26 Jul 2017 5:15pm - 7:00pm Mill Lane Lecture Room 2 (Old Press Site), 8 Mill Lane, Cambridge, CB2 1RX

Description

Open to all. No registration required. 

In this public lecture, Professor Jonathan B. Wiener formulates a distinct type of problem: ‘the tragedy of the uncommons’, involving the misperception and mismanagement of rare catastrophic risks. 

The ‘tragedy of the commons’ is a classic type of problem, involving multiple actors who face individual incentives to deplete shared resources and thereby impose harms on others. Such tragedies can be overcome if societies learn through experience to mobilize collective action.

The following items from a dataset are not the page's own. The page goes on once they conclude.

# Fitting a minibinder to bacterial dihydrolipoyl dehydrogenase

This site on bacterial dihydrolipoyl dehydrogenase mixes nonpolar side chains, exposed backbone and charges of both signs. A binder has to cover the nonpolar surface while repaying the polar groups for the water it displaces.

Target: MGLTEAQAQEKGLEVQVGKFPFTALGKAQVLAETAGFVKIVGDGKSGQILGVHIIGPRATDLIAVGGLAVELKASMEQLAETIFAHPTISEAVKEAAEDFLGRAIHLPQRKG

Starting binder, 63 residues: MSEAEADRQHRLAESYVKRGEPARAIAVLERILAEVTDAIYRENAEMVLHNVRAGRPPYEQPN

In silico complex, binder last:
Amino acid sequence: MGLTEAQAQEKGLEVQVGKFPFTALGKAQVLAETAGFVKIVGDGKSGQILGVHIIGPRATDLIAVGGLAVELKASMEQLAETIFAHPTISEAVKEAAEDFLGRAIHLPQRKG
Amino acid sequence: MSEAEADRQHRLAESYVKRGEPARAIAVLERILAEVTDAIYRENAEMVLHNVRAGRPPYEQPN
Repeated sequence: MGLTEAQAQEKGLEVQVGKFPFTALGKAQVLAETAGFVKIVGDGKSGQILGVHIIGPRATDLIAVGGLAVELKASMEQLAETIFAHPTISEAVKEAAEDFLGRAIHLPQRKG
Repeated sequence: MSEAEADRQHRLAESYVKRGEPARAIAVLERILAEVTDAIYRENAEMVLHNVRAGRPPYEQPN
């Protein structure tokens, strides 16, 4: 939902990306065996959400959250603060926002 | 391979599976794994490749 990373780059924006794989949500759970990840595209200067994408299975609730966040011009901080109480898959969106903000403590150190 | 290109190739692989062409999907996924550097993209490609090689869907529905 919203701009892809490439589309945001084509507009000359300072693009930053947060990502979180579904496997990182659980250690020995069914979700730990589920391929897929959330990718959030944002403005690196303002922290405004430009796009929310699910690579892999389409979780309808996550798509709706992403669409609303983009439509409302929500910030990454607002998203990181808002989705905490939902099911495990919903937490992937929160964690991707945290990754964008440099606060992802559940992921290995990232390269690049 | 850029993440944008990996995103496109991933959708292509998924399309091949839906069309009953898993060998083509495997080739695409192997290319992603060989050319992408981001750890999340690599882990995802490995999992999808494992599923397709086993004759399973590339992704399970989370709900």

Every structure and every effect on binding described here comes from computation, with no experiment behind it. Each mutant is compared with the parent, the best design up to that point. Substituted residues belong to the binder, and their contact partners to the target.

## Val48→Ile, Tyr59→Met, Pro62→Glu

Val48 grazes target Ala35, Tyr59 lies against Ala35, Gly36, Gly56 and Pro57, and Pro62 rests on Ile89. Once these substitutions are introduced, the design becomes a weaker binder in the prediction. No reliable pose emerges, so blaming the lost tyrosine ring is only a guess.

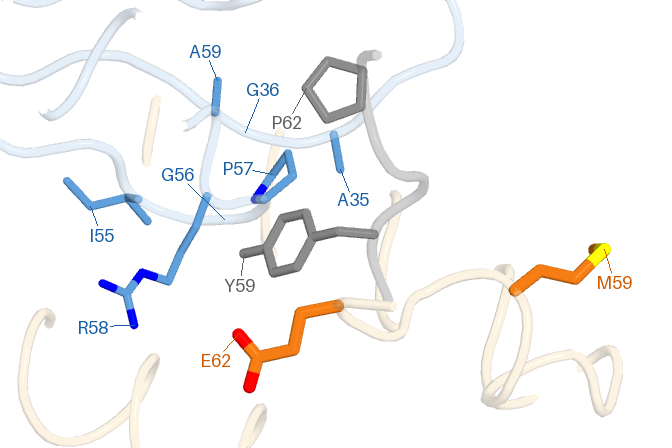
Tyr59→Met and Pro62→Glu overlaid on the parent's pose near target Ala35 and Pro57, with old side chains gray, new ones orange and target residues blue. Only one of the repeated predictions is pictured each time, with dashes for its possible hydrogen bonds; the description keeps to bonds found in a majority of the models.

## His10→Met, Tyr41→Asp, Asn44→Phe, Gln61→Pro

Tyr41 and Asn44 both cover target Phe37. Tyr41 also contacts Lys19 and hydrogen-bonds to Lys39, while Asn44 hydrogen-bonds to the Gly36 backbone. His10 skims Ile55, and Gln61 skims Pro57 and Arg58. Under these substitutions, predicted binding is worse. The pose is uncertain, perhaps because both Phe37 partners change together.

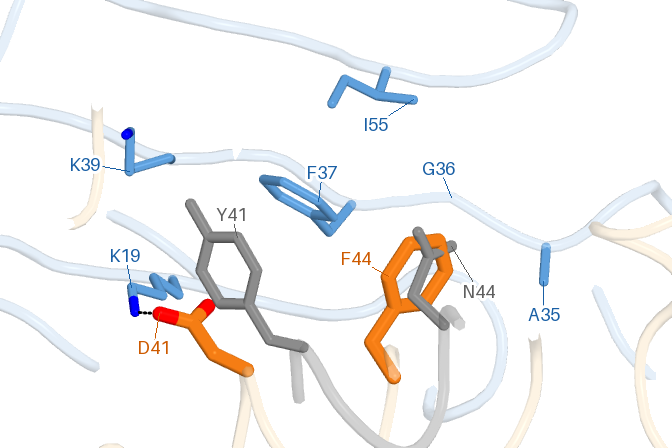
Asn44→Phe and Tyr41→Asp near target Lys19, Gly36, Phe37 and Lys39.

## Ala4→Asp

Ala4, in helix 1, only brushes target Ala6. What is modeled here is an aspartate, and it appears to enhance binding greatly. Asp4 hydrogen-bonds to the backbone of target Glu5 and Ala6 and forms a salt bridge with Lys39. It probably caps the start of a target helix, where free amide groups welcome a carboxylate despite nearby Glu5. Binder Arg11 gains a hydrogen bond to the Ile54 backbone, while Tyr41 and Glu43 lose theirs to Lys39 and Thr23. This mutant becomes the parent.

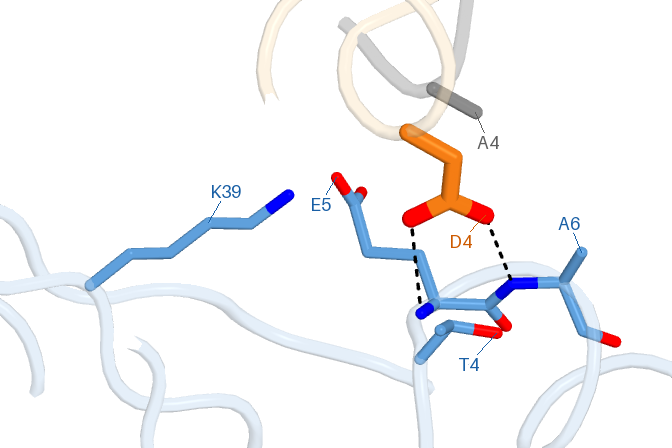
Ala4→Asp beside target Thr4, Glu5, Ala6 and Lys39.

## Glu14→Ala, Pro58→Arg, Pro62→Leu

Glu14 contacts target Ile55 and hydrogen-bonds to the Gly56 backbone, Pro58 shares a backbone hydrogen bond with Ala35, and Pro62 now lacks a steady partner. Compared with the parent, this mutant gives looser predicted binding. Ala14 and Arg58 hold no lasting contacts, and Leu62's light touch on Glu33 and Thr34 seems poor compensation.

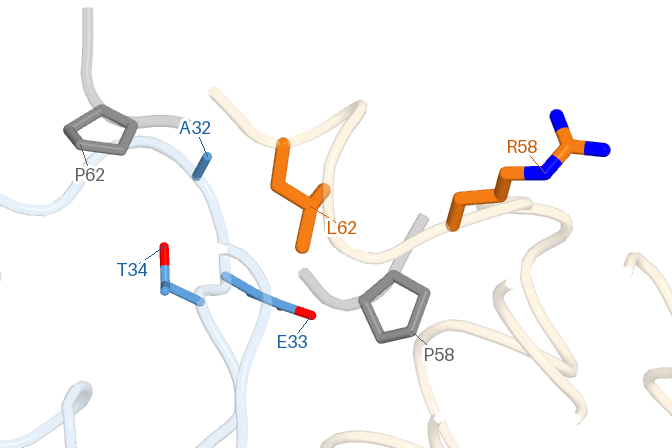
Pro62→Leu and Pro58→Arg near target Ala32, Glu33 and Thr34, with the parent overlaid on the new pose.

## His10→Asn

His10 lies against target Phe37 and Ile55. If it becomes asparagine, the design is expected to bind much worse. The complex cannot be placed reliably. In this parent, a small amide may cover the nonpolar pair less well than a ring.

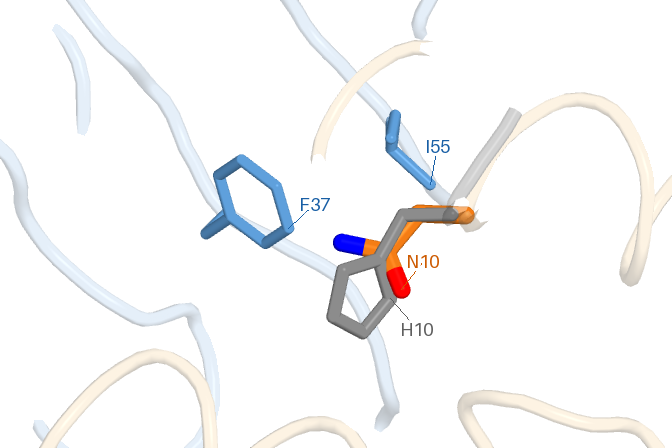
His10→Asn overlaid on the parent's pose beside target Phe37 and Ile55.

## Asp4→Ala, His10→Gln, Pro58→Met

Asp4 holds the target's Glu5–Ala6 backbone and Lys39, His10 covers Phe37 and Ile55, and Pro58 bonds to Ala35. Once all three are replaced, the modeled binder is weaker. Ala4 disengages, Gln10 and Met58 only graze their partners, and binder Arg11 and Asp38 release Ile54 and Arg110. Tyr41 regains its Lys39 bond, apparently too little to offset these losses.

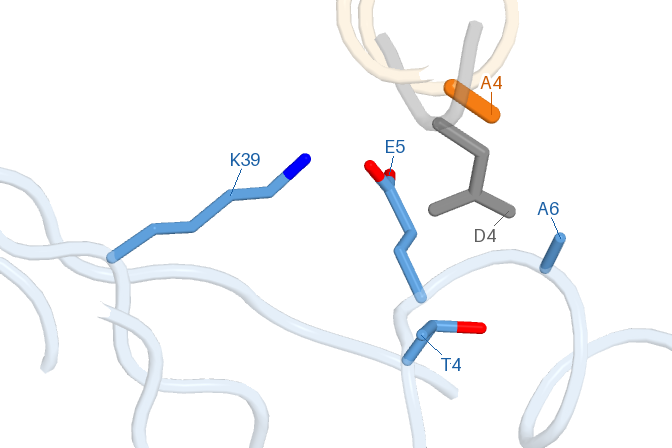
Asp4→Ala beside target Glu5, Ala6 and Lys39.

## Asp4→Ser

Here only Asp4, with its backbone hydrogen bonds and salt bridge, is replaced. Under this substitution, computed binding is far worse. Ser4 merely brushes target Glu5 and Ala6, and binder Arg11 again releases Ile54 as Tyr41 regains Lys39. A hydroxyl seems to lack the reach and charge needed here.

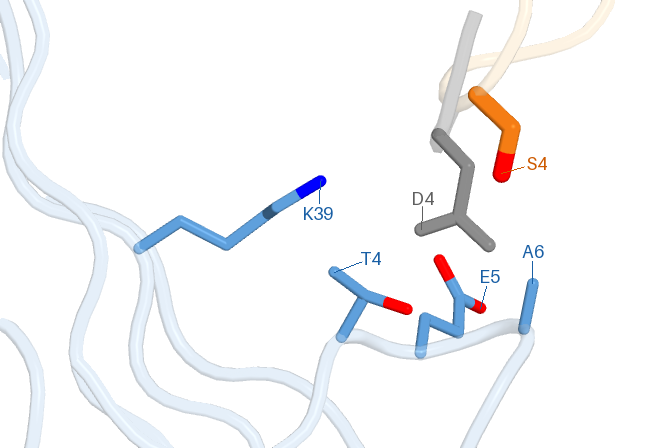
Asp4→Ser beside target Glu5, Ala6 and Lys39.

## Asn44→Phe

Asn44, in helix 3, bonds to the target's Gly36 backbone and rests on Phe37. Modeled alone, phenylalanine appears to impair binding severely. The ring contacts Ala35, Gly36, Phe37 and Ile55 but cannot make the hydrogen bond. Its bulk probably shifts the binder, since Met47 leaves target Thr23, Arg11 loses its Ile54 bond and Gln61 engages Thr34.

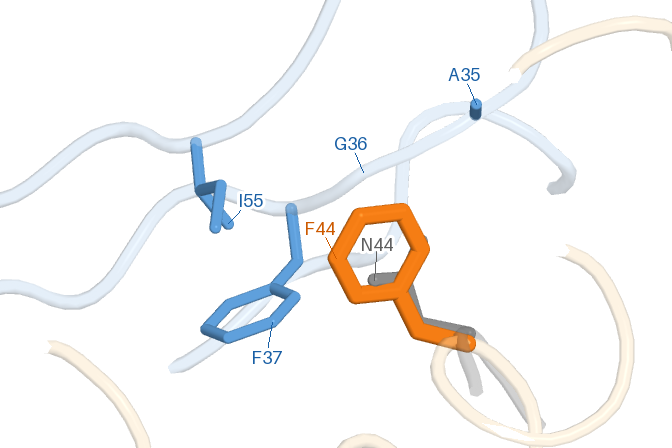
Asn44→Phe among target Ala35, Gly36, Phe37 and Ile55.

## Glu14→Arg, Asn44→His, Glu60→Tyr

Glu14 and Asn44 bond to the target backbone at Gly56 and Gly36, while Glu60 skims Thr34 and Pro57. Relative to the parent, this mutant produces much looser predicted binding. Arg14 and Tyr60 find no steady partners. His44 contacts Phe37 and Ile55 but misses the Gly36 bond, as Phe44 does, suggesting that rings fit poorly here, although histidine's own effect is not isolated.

Although the problem of rare and global catastrophic risk has been much discussed, its sources and solutions need to be better understood. Descriptively, one identifies psychological heuristics and political forces that underlie neglect of rare catastrophic ‘uncommons’ risks, notably the unavailability heuristic, mass numbing, and underdeterrence. Normatively, one can argue that, for rare catastrophic risks, it is the inability to learn from experience, rather than uncertainty, that offers the best case for anticipatory precaution.

Professor Wiener suggests a twist on conventional debates: in contrast to salient experienced risks spurring greater public concern than expert concern, rare uncommons risks exhibit greater expert concern than public concern. Further, optimal precaution against uncommons risks requires careful analysis to avoid misplaced priorities and potentially catastrophic risk–risk trade-offs. Professor Wiener offers new perspectives on expert vs public perceptions of risk; impact assessment and policy analysis; and precaution, policy learning and foresight.

This event is hosted by the Centre for the Study of Existential Risk (CSER), and the Q&A session will be chaired by Dr Julius Weitzdorfer

About the Speaker

Jonathan B. Wiener is the William R. and Thomas L. Perkins Professor of Law at Duke Law School, Professor of Environmental Policy at the Nicholas School of the Environment, and Professor of Public Policy at the Sanford School of Public Policy, at Duke University. Before coming to Duke, he worked on U.S. and international environmental policy at the White House Council of Economic Advisers, at the White House Office of Science and Technology Policy, and at the US Department of Justice, serving in both the first Bush and Clinton administrations.